Russian scientists are preparing for pain isolation. An online survey by Russian scientists and anti -war scientists said there were more than 8,000 suspects. They noted that by invading Ukraine, Russia had turned itself into a pariah state, which meant that “we cannot normally do our work as a scientist, because we cannot do research.” without the involvement of foreign colleagues. “
Growth is being stimulated by the Russian powers. An order from the Minister of Science said scientists should no longer bother to get research published in scientific journals, saying they would no longer be used as symbols for good. of their work.
Lev Zelenyi, a lead physicist at the Space Research Institute in Moscow who participated in the current event on the ExoMars rover, described the situation as “dangerous” and said in an email to the AP that it should He and other Russian scientists now “learn how to live and work in this new way.”
In some large companies, the future is uncertain.

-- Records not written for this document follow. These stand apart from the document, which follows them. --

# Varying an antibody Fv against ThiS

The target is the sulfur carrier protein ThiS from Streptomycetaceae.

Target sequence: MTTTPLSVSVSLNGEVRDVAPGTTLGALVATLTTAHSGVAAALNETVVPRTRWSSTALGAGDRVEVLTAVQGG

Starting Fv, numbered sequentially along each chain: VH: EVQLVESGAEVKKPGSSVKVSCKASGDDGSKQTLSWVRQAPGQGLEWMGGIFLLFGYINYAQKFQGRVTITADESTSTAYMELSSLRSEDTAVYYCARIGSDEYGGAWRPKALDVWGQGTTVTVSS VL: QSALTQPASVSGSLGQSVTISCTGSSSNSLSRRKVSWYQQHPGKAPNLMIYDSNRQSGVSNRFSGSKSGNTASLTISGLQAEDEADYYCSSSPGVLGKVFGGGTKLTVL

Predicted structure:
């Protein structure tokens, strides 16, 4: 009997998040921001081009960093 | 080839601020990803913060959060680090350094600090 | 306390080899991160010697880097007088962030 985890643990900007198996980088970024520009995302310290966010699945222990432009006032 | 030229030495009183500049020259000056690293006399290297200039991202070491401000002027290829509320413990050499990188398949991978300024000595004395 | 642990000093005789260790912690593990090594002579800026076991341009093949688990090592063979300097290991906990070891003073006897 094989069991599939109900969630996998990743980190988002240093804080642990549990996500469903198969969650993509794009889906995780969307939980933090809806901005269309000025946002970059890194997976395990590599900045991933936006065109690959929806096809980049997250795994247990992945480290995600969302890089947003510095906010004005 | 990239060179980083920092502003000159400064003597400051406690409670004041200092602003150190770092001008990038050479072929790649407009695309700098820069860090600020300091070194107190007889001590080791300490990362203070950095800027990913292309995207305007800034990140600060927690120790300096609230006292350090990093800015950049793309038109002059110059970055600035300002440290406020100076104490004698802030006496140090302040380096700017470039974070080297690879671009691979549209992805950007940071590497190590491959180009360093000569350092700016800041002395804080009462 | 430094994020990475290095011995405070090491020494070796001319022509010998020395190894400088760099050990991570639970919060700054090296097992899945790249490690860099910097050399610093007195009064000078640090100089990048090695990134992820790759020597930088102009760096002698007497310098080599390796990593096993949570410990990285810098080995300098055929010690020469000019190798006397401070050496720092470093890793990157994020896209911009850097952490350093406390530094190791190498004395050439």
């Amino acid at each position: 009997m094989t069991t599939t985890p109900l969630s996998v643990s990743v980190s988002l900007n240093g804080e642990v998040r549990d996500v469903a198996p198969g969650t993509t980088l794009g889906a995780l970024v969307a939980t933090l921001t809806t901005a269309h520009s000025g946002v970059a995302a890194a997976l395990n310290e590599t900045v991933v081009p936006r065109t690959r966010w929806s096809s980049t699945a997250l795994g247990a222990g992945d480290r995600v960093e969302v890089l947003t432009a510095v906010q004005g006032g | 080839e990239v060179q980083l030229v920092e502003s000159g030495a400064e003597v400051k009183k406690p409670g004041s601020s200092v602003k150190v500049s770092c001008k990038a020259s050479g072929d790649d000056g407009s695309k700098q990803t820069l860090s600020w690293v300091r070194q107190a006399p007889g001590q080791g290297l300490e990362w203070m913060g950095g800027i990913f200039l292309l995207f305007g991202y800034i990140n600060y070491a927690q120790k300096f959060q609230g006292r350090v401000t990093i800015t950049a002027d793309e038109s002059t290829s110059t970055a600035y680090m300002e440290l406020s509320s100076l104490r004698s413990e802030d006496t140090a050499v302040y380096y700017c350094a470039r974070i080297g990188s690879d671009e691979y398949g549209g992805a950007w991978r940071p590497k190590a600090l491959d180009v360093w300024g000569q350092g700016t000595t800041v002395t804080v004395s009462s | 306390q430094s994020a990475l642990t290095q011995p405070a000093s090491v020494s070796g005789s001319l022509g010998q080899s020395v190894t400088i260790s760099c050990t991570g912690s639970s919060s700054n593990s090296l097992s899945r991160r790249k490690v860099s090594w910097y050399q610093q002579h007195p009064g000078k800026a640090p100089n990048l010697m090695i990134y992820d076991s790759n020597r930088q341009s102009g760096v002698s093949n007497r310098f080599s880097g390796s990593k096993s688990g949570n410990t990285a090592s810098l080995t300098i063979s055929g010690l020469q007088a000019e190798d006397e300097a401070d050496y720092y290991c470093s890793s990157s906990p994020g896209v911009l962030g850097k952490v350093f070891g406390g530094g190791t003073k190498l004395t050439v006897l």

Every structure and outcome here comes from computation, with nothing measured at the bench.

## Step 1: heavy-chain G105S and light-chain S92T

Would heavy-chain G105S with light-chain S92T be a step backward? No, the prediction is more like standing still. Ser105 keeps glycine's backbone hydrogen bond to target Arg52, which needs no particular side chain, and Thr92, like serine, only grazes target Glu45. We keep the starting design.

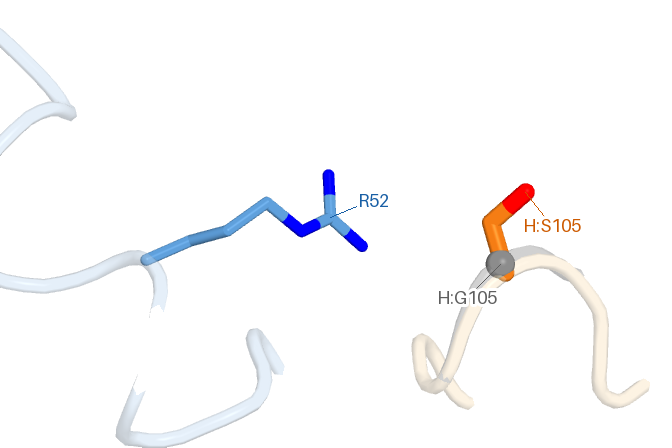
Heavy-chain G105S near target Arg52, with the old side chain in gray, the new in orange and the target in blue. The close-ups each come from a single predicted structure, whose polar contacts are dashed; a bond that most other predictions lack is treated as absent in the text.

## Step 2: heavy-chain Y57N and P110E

Work continues on the 35-nation ITER fusion-energy project in southern France, with Russia among the seven founders sharing the costs and results from the experiment.
Laban Coblentz, an ITER spokesman, said the project continues to be “an attempt by countries with different ideas to physically build something.” Among the major supplies Russia will supply is a large superconducting magnet awaiting test in St. Petersburg. Petersburg before shipping – probably a few years.
Researchers looking for hard black matter believe they won’t miss the more than 1,000 Russian scientists who are giving experiments at the European nuclear research group CERN. Joachim Mnich, head of research and census, said the punishment should be reserved for the Russian government, not the Russian partners. CERN has previously released Russia’s surveillance status on the group, but “we’re not going to send anyone home,” Mnich told the AP.
In other schools, scientists say that Russian knowledge is disappearing. Adrian Muxworthy, a professor at London’s Imperial College, said that in his research on the Earth’s magnetic field, Russian -made instruments “could perform measurements that professionals could not. Other things done in the West to do. ” Muxworthy no longer considers the donation from Russia from the 250 -million -year -old Siberian rocks he intended to teach.
In Germany, aerospace scientist Markus Rex, the annual worldwide mission he led to the Arctic in 2019-2020, said it would be impossible not to have powerful Russian ships flying through the ice to keep their research ship supplied with food, firewood and other necessities. Ukraine’s aggression is stopping this “very close,” and joint efforts are coming to study the impact of climate change, he told the AP.
“It’s going to hurt science. We’re going to lose things,” Rex said. “Just leave the map and look at the Arctic. It’s very difficult to do serious research in the Arctic if you don’t leave that important thing there, Russia.”
“It’s a real dream because the Arctic is changing so fast,” he said. “It doesn’t wait for us to settle our political disputes or just want to win over other countries.”